|crunchy chickeny goodness|
I'm sure right now all your thinking about is how you will possibly get through the most important meal of the year on Thursday. When I was thinking of what to post this week I knew I wanted something that was versatile and cost effective given the time of year. I dug deep into my recipe stash and hit pay dirt with this gem. It's got flavor, lots of veggies and a little crunch for good measure. You can also use leftover turkey meat instead of chicken.

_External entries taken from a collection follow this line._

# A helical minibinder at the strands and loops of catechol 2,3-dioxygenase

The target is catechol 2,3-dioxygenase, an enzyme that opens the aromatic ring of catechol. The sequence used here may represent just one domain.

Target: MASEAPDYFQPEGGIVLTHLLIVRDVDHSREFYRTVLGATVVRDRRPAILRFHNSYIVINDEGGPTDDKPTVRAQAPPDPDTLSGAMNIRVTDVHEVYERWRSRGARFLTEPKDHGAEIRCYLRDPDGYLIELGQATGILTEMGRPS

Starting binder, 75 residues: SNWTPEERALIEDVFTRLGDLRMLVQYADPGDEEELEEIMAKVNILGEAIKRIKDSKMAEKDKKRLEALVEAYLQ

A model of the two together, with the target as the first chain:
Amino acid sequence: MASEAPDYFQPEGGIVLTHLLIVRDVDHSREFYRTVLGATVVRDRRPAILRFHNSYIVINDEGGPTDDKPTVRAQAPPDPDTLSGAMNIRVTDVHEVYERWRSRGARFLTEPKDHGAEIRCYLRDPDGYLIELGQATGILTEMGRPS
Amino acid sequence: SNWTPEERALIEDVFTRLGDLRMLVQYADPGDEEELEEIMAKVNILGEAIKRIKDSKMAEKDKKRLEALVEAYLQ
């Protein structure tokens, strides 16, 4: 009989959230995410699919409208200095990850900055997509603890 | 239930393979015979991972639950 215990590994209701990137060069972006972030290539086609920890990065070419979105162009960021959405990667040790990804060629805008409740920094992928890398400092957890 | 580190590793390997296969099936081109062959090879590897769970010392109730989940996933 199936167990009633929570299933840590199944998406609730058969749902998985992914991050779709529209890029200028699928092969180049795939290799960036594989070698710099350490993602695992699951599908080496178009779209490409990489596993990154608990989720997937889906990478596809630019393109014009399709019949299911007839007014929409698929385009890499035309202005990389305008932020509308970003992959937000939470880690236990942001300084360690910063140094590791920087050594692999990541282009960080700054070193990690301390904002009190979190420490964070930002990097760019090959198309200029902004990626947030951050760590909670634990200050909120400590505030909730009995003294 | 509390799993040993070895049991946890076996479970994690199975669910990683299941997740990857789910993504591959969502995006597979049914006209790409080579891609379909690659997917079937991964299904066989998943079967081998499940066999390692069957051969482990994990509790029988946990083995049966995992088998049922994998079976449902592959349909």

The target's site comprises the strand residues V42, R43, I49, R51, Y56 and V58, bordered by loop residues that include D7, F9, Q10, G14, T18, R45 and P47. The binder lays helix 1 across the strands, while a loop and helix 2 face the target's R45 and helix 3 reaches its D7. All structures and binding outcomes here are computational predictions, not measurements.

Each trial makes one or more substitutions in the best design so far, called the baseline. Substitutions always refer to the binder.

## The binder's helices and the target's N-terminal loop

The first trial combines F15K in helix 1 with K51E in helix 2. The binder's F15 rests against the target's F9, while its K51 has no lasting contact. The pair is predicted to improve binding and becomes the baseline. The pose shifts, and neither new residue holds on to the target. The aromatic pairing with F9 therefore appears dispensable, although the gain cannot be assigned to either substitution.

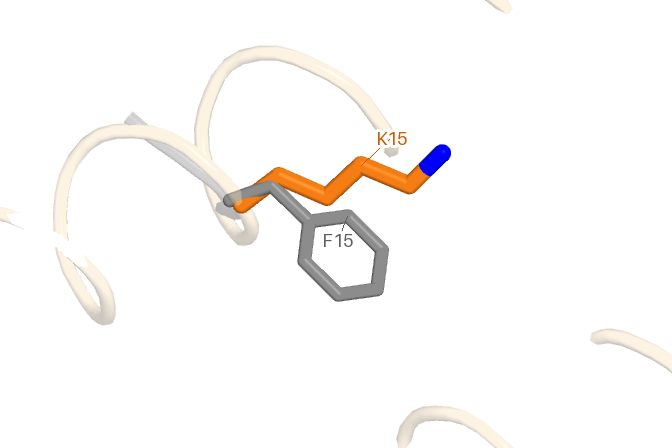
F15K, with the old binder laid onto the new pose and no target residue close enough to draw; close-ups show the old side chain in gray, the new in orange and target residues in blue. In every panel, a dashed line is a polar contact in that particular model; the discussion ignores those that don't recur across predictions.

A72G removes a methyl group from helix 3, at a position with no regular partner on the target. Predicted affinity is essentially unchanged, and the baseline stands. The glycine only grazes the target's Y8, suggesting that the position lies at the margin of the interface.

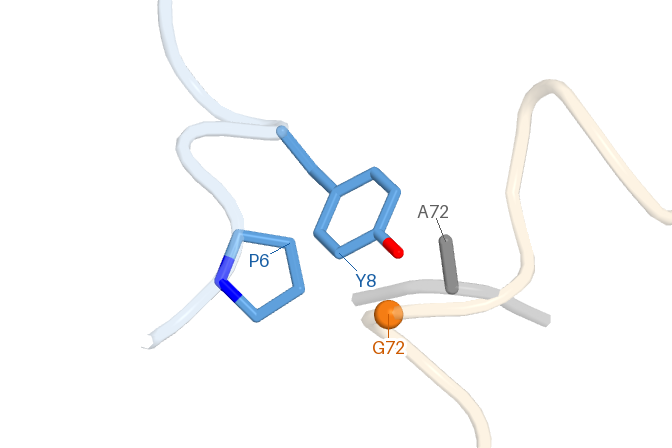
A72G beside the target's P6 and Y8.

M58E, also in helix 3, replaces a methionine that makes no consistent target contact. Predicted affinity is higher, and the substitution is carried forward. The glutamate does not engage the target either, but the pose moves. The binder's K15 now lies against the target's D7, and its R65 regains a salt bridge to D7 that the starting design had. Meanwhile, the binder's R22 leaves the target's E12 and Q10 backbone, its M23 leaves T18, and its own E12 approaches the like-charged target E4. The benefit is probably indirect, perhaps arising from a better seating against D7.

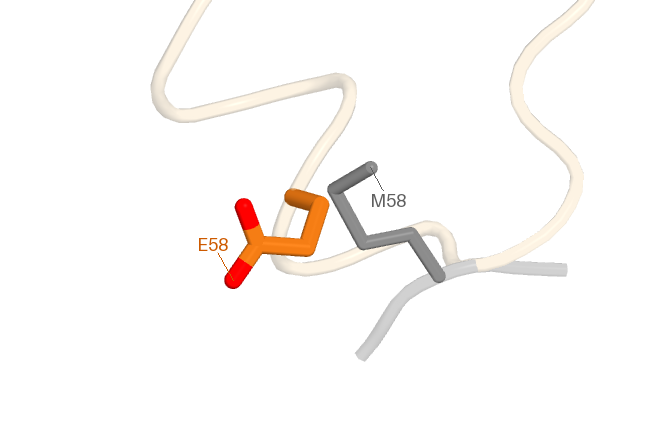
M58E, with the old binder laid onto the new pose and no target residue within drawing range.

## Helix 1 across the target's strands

This reminds me of my Mom's stick to your ribs cooking growing up. She could make miracles happen with a can of cream of mushroom soup. When I made this recipe I was smiling the whole time because my Momma was with me while I chopped and stirred and baked.
Thanks Mom for teaching me the the lessons of what makes a great casserole!
Celebrate the Feast!
|sorry for the blurr but it was quite yummy...for real...|
Chicken Zucchini Casserole Recipe
1 package (6 ounces) stuffing mix
3/4 cup butter, melted
3 cups diced zucchini
2 cups cubed cooked chicken breast
1 can (10-3/4 ounces) condensed cream of chicken soup, undiluted
1 medium carrot, shredded
1/2 cup chopped onion
1/2 cup sour cream
In a large bowl, combine stuffing mix and butter. Set aside 1/2 cup for topping. Add the zucchini, chicken, soup, carrot, onion and sour cream to the remaining stuffing mixture.
Transfer to a greased 2-qt. baking dish. Sprinkle with reserved stuffing mixture. Bake, uncovered, at 350° for 40-45 minutes or until golden brown and bubbly.